▶ [WORK ITEM] Reproduce the records below exactly as given.

▶ [DATA TO EXAMINE]
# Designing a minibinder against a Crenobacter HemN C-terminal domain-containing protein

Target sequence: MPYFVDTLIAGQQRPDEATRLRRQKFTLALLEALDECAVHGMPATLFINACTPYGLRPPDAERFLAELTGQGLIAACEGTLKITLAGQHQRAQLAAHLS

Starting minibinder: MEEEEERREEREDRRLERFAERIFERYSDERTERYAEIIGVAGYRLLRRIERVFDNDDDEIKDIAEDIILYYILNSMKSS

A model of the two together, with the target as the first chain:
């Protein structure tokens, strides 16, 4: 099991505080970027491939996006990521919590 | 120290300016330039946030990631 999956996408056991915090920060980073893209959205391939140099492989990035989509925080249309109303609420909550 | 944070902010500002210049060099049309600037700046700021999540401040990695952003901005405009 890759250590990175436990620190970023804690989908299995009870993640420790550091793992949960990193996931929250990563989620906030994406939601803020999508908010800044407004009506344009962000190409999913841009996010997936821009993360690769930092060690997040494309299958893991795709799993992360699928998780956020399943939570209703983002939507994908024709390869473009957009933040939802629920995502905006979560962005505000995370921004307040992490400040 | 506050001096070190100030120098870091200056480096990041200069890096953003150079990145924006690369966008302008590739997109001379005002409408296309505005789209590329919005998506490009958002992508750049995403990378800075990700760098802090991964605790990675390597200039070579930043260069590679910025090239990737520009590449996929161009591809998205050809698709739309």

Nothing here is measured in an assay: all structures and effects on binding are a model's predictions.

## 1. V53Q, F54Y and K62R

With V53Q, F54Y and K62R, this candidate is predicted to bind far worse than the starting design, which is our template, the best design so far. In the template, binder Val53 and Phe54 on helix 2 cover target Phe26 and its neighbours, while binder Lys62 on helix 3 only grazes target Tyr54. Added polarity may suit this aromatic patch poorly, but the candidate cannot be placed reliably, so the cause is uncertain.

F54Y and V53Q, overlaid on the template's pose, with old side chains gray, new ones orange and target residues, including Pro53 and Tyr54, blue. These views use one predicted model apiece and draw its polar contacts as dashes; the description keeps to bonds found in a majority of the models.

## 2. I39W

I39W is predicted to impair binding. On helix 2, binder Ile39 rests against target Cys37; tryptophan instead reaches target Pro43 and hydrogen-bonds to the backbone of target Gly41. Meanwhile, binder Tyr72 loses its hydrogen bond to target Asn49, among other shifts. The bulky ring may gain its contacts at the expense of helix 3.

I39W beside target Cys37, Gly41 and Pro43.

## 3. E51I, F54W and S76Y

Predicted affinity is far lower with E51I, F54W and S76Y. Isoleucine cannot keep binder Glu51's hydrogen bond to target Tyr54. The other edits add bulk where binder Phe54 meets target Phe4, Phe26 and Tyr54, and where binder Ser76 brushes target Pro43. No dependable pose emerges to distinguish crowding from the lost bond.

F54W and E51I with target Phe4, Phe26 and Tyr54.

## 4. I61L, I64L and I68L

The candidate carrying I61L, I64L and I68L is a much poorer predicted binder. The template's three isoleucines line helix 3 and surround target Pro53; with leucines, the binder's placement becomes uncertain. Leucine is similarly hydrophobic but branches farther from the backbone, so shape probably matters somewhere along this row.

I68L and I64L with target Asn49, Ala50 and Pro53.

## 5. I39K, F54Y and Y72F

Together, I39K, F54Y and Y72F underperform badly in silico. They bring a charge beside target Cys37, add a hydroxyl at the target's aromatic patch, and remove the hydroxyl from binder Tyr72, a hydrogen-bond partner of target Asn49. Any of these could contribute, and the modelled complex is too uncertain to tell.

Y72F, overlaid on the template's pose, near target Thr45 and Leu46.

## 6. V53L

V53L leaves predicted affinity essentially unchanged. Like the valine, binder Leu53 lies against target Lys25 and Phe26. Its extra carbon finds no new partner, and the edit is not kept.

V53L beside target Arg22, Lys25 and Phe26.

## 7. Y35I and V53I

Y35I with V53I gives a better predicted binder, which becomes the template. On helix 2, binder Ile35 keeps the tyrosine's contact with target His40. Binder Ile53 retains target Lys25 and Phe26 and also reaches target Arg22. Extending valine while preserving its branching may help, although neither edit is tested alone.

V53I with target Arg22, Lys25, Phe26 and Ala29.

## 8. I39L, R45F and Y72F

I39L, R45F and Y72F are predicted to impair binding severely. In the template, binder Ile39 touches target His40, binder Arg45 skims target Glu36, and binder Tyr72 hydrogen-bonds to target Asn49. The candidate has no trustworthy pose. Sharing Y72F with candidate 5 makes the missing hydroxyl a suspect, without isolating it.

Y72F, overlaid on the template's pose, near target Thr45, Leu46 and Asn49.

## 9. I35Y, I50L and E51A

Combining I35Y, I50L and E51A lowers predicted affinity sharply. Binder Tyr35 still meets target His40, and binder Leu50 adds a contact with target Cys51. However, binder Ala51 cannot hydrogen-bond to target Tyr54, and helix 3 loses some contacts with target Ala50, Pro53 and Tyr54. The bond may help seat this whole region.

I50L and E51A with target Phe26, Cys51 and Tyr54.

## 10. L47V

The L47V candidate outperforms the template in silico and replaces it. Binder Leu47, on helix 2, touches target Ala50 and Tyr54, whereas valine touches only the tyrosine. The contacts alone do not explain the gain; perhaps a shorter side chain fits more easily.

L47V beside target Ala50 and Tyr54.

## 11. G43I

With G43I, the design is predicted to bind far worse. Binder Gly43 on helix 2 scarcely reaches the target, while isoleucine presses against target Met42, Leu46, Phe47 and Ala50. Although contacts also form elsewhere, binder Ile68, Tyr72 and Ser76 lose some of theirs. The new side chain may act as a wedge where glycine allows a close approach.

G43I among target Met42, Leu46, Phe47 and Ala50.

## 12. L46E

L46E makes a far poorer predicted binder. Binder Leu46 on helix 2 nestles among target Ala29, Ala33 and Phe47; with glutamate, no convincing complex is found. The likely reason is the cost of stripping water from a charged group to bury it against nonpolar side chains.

▶ [RESULT OF THIS TASK]
# Designing a minibinder against a Crenobacter HemN C-terminal domain-containing protein

Target sequence: MPYFVDTLIAGQQRPDEATRLRRQKFTLALLEALDECAVHGMPATLFINACTPYGLRPPDAERFLAELTGQGLIAACEGTLKITLAGQHQRAQLAAHLS

Starting minibinder: MEEEEERREEREDRRLERFAERIFERYSDERTERYAEIIGVAGYRLLRRIERVFDNDDDEIKDIAEDIILYYILNSMKSS

A model of the two together, with the target as the first chain:
């Protein structure tokens, strides 16, 4: 099991505080970027491939996006990521919590 | 120290300016330039946030990631 999956996408056991915090920060980073893209959205391939140099492989990035989509925080249309109303609420909550 | 944070902010500002210049060099049309600037700046700021999540401040990695952003901005405009 890759250590990175436990620190970023804690989908299995009870993640420790550091793992949960990193996931929250990563989620906030994406939601803020999508908010800044407004009506344009962000190409999913841009996010997936821009993360690769930092060690997040494309299958893991795709799993992360699928998780956020399943939570209703983002939507994908024709390869473009957009933040939802629920995502905006979560962005505000995370921004307040992490400040 | 506050001096070190100030120098870091200056480096990041200069890096953003150079990145924006690369966008302008590739997109001379005002409408296309505005789209590329919005998506490009958002992508750049995403990378800075990700760098802090991964605790990675390597200039070579930043260069590679910025090239990737520009590449996929161009591809998205050809698709739309």

Nothing here is measured in an assay: all structures and effects on binding are a model's predictions.

## 1. V53Q, F54Y and K62R

With V53Q, F54Y and K62R, this candidate is predicted to bind far worse than the starting design, which is our template, the best design so far. In the template, binder Val53 and Phe54 on helix 2 cover target Phe26 and its neighbours, while binder Lys62 on helix 3 only grazes target Tyr54. Added polarity may suit this aromatic patch poorly, but the candidate cannot be placed reliably, so the cause is uncertain.

F54Y and V53Q, overlaid on the template's pose, with old side chains gray, new ones orange and target residues, including Pro53 and Tyr54, blue. These views use one predicted model apiece and draw its polar contacts as dashes; the description keeps to bonds found in a majority of the models.

## 2. I39W

I39W is predicted to impair binding. On helix 2, binder Ile39 rests against target Cys37; tryptophan instead reaches target Pro43 and hydrogen-bonds to the backbone of target Gly41. Meanwhile, binder Tyr72 loses its hydrogen bond to target Asn49, among other shifts. The bulky ring may gain its contacts at the expense of helix 3.

I39W beside target Cys37, Gly41 and Pro43.

## 3. E51I, F54W and S76Y

Predicted affinity is far lower with E51I, F54W and S76Y. Isoleucine cannot keep binder Glu51's hydrogen bond to target Tyr54. The other edits add bulk where binder Phe54 meets target Phe4, Phe26 and Tyr54, and where binder Ser76 brushes target Pro43. No dependable pose emerges to distinguish crowding from the lost bond.

F54W and E51I with target Phe4, Phe26 and Tyr54.

## 4. I61L, I64L and I68L

The candidate carrying I61L, I64L and I68L is a much poorer predicted binder. The template's three isoleucines line helix 3 and surround target Pro53; with leucines, the binder's placement becomes uncertain. Leucine is similarly hydrophobic but branches farther from the backbone, so shape probably matters somewhere along this row.

I68L and I64L with target Asn49, Ala50 and Pro53.

## 5. I39K, F54Y and Y72F

Together, I39K, F54Y and Y72F underperform badly in silico. They bring a charge beside target Cys37, add a hydroxyl at the target's aromatic patch, and remove the hydroxyl from binder Tyr72, a hydrogen-bond partner of target Asn49. Any of these could contribute, and the modelled complex is too uncertain to tell.

Y72F, overlaid on the template's pose, near target Thr45 and Leu46.

## 6. V53L

V53L leaves predicted affinity essentially unchanged. Like the valine, binder Leu53 lies against target Lys25 and Phe26. Its extra carbon finds no new partner, and the edit is not kept.

V53L beside target Arg22, Lys25 and Phe26.

## 7. Y35I and V53I

Y35I with V53I gives a better predicted binder, which becomes the template. On helix 2, binder Ile35 keeps the tyrosine's contact with target His40. Binder Ile53 retains target Lys25 and Phe26 and also reaches target Arg22. Extending valine while preserving its branching may help, although neither edit is tested alone.

V53I with target Arg22, Lys25, Phe26 and Ala29.

## 8. I39L, R45F and Y72F

I39L, R45F and Y72F are predicted to impair binding severely. In the template, binder Ile39 touches target His40, binder Arg45 skims target Glu36, and binder Tyr72 hydrogen-bonds to target Asn49. The candidate has no trustworthy pose. Sharing Y72F with candidate 5 makes the missing hydroxyl a suspect, without isolating it.

Y72F, overlaid on the template's pose, near target Thr45, Leu46 and Asn49.

## 9. I35Y, I50L and E51A

Combining I35Y, I50L and E51A lowers predicted affinity sharply. Binder Tyr35 still meets target His40, and binder Leu50 adds a contact with target Cys51. However, binder Ala51 cannot hydrogen-bond to target Tyr54, and helix 3 loses some contacts with target Ala50, Pro53 and Tyr54. The bond may help seat this whole region.

I50L and E51A with target Phe26, Cys51 and Tyr54.

## 10. L47V

The L47V candidate outperforms the template in silico and replaces it. Binder Leu47, on helix 2, touches target Ala50 and Tyr54, whereas valine touches only the tyrosine. The contacts alone do not explain the gain; perhaps a shorter side chain fits more easily.

L47V beside target Ala50 and Tyr54.

## 11. G43I

With G43I, the design is predicted to bind far worse. Binder Gly43 on helix 2 scarcely reaches the target, while isoleucine presses against target Met42, Leu46, Phe47 and Ala50. Although contacts also form elsewhere, binder Ile68, Tyr72 and Ser76 lose some of theirs. The new side chain may act as a wedge where glycine allows a close approach.

G43I among target Met42, Leu46, Phe47 and Ala50.

## 12. L46E

L46E makes a far poorer predicted binder. Binder Leu46 on helix 2 nestles among target Ala29, Ala33 and Phe47; with glutamate, no convincing complex is found. The likely reason is the cost of stripping water from a charged group to bury it against nonpolar side chains.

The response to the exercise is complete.